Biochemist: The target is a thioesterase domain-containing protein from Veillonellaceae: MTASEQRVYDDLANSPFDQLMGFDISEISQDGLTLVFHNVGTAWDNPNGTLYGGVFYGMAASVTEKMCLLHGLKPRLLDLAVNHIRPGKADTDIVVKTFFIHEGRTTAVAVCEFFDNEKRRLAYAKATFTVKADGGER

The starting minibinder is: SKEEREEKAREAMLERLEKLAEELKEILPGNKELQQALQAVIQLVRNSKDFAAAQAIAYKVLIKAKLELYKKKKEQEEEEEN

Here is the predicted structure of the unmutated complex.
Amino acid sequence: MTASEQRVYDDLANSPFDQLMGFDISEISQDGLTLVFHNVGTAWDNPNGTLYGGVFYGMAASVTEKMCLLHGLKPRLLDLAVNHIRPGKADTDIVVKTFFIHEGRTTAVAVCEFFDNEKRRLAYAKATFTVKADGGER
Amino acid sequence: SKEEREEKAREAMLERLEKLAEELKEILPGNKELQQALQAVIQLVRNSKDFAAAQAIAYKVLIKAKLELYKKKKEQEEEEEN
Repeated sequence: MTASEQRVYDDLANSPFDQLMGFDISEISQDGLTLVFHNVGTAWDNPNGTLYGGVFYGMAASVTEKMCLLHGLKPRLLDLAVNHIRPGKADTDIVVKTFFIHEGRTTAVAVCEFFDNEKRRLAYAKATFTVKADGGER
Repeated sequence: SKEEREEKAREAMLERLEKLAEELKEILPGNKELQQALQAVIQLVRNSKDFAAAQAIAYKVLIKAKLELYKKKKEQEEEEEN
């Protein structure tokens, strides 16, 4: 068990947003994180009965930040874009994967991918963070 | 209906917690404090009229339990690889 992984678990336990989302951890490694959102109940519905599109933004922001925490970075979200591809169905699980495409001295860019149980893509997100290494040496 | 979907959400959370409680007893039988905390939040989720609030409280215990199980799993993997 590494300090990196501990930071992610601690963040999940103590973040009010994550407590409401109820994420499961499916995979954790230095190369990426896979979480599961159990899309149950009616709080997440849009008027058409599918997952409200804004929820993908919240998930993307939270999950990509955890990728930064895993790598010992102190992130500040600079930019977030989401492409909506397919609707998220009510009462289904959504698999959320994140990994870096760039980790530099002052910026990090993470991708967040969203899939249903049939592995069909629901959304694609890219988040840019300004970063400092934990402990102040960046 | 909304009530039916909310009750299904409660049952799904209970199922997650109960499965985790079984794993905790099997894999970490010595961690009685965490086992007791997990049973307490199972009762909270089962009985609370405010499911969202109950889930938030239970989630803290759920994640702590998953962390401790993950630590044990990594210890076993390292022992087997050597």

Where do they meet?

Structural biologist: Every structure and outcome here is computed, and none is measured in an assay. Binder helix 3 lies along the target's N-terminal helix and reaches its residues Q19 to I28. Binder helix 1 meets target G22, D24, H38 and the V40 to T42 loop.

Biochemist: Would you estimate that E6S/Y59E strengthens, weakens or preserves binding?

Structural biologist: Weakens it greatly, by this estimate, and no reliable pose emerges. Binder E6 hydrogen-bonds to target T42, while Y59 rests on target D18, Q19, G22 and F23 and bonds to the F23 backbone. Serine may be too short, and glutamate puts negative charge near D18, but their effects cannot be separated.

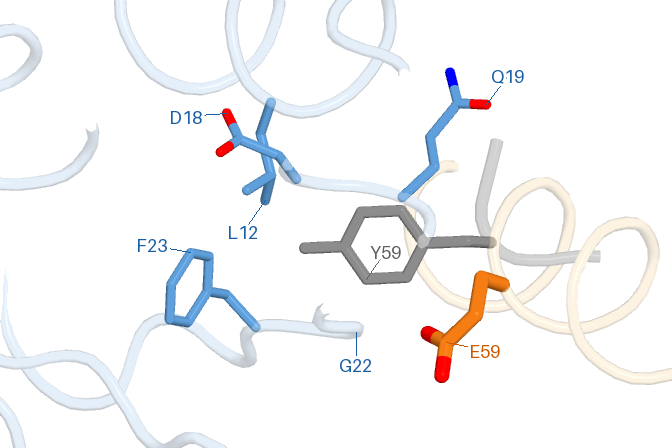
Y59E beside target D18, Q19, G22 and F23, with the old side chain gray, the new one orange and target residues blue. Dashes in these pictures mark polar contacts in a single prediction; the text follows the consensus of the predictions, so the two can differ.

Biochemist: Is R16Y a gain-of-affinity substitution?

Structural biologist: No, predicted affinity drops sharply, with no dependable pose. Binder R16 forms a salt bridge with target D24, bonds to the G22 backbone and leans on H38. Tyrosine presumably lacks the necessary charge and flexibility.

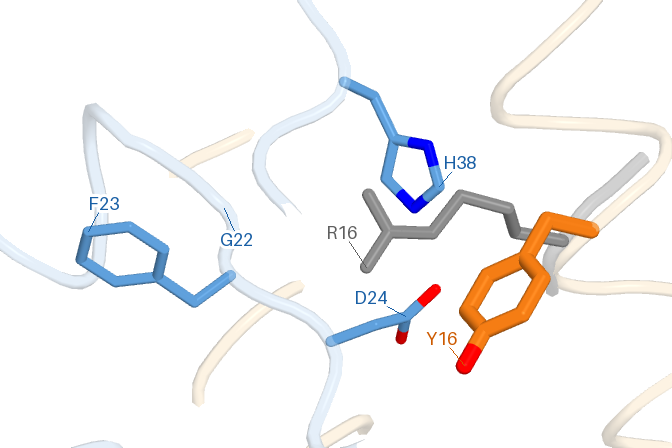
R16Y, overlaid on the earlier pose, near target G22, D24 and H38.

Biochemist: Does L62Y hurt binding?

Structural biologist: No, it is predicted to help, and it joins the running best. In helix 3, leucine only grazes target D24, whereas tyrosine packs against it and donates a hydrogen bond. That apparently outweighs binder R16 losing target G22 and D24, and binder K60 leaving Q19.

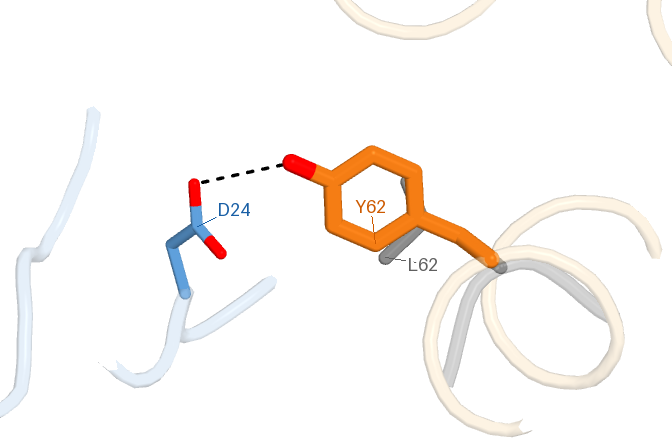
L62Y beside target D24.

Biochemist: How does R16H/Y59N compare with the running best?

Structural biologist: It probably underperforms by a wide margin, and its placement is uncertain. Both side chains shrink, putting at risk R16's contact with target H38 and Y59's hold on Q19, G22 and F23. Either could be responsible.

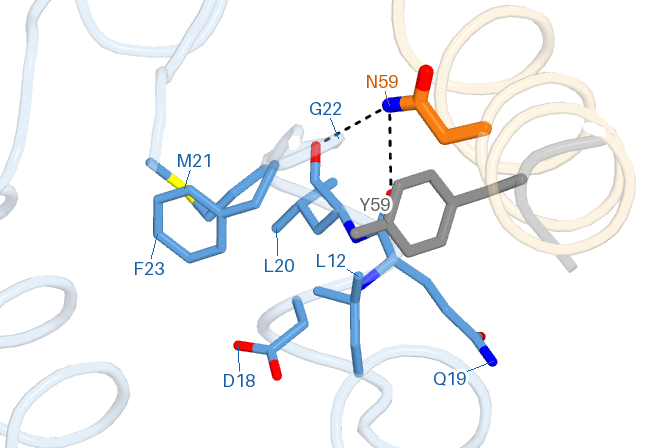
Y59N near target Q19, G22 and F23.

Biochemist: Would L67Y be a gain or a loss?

* * *

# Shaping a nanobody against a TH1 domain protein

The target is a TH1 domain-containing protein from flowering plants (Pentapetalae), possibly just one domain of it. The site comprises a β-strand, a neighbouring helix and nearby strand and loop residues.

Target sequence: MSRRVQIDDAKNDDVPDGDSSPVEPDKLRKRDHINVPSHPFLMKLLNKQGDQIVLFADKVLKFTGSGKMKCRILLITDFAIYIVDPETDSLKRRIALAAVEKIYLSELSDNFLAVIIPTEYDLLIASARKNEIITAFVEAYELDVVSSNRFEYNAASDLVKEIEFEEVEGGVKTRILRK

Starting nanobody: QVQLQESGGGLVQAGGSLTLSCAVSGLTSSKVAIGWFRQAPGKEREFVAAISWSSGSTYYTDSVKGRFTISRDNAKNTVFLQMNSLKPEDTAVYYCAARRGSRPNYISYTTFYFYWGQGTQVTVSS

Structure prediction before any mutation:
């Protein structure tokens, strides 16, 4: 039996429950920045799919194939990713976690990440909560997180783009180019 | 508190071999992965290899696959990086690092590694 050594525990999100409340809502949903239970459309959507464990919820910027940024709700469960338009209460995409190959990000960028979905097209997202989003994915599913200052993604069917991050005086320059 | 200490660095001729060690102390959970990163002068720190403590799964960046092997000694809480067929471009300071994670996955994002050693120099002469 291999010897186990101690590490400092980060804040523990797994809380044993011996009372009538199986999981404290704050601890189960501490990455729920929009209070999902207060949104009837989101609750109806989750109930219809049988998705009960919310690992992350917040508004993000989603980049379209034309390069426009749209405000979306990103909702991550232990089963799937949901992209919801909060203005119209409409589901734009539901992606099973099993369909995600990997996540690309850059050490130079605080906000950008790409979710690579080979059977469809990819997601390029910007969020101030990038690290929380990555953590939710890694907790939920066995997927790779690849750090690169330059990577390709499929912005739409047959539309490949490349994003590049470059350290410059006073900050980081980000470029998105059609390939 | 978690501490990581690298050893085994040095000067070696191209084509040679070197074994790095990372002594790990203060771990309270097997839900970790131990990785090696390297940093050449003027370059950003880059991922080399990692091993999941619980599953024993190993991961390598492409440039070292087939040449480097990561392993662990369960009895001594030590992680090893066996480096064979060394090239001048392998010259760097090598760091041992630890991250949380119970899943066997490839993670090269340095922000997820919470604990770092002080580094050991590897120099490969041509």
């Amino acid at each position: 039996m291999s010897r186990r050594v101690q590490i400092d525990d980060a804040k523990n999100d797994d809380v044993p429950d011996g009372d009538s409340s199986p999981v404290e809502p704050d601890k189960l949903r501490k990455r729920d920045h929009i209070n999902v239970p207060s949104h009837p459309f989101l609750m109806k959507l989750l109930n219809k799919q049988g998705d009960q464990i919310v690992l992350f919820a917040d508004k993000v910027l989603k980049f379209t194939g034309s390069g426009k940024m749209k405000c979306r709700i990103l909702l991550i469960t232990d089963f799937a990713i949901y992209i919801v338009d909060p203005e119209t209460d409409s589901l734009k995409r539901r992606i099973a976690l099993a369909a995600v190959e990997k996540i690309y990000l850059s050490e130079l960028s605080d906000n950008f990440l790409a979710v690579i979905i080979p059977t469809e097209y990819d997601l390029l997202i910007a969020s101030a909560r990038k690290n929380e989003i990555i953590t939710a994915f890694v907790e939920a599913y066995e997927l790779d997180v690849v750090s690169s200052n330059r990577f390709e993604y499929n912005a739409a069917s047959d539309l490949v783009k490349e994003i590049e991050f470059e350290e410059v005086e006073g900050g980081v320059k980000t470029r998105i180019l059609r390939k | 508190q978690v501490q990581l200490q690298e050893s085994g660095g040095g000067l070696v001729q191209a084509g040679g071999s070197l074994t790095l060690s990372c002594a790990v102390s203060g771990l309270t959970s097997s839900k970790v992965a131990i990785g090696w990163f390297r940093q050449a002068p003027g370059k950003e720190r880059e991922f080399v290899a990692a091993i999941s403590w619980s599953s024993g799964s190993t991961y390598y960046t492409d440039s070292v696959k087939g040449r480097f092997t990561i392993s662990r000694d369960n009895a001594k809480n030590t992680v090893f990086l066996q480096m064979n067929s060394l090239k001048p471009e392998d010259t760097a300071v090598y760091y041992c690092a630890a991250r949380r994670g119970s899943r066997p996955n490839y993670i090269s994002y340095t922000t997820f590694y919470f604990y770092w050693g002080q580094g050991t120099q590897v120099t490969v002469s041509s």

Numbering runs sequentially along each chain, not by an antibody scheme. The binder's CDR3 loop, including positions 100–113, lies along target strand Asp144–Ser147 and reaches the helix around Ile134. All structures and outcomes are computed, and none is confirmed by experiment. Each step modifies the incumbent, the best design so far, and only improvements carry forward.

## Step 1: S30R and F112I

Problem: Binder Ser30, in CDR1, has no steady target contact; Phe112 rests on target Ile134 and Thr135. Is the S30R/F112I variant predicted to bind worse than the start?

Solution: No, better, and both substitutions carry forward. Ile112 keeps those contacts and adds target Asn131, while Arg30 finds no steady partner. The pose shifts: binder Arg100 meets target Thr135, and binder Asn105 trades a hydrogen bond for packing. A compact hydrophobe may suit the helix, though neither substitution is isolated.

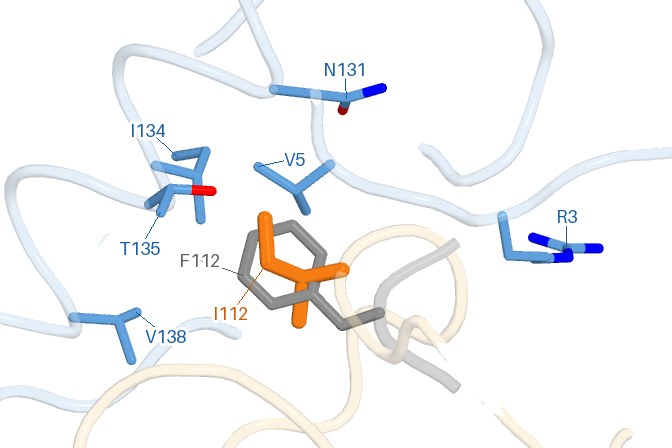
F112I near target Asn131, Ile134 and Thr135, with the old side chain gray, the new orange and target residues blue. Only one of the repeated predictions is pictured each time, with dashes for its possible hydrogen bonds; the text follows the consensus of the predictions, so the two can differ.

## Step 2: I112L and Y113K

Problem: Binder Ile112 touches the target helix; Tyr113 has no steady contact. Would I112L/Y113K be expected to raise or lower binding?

==

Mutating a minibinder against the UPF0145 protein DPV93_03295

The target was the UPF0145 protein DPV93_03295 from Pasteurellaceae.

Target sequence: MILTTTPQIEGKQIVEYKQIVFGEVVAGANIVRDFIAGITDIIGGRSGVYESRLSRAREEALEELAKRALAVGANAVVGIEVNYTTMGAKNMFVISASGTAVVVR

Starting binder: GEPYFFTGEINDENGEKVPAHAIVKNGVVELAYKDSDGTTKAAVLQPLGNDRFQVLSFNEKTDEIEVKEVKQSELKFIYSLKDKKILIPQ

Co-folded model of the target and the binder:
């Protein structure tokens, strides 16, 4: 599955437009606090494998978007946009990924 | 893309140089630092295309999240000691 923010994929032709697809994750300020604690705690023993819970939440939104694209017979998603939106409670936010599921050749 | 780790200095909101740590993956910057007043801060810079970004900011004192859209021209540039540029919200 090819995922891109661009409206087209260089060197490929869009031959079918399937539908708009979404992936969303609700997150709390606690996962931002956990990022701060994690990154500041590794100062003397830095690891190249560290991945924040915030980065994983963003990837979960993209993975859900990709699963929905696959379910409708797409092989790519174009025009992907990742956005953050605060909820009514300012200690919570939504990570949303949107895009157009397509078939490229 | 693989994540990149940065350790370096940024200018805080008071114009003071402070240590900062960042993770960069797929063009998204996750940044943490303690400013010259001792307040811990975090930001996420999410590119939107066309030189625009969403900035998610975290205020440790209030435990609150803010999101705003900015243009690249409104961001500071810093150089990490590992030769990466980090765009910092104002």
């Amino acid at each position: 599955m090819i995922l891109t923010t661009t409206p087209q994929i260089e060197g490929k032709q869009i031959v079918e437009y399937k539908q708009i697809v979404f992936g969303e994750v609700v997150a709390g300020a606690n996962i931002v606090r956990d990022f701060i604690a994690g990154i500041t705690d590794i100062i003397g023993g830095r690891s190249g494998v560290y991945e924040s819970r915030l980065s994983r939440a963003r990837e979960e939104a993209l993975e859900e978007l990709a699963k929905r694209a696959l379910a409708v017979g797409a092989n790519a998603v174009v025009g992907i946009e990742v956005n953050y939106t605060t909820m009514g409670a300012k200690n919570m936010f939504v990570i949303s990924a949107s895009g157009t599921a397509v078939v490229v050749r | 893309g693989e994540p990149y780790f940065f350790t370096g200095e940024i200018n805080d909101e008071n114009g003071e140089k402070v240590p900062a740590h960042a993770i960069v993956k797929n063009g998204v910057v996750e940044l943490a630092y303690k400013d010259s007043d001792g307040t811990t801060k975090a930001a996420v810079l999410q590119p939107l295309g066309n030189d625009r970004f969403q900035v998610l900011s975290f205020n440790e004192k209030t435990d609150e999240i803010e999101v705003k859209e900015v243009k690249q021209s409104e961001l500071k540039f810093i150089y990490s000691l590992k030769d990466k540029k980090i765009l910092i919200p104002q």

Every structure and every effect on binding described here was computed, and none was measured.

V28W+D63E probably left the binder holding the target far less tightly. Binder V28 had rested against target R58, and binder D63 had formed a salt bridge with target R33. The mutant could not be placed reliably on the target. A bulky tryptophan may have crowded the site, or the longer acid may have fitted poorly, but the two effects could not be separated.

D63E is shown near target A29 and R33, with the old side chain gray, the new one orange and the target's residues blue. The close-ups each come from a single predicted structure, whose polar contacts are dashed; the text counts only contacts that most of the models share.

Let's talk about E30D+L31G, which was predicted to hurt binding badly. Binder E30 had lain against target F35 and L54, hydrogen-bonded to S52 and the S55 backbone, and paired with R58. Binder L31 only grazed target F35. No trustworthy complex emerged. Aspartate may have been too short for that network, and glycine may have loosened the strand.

PROBLEM
In the listing above, find the line with "Y59E beside target" and the line with "Biochemist: Would L67Y be a gain or a loss?". Set down exactly those lines and everything between them, skipping pictures.

TASK SOLUTION
Y59E beside target D18, Q19, G22 and F23, with the old side chain gray, the new one orange and target residues blue. Dashes in these pictures mark polar contacts in a single prediction; the text follows the consensus of the predictions, so the two can differ.

Biochemist: Is R16Y a gain-of-affinity substitution?

Structural biologist: No, predicted affinity drops sharply, with no dependable pose. Binder R16 forms a salt bridge with target D24, bonds to the G22 backbone and leans on H38. Tyrosine presumably lacks the necessary charge and flexibility.

R16Y, overlaid on the earlier pose, near target G22, D24 and H38.

Biochemist: Does L62Y hurt binding?

Structural biologist: No, it is predicted to help, and it joins the running best. In helix 3, leucine only grazes target D24, whereas tyrosine packs against it and donates a hydrogen bond. That apparently outweighs binder R16 losing target G22 and D24, and binder K60 leaving Q19.

L62Y beside target D24.

Biochemist: How does R16H/Y59N compare with the running best?

Structural biologist: It probably underperforms by a wide margin, and its placement is uncertain. Both side chains shrink, putting at risk R16's contact with target H38 and Y59's hold on Q19, G22 and F23. Either could be responsible.

Y59N near target Q19, G22 and F23.

Biochemist: Would L67Y be a gain or a loss?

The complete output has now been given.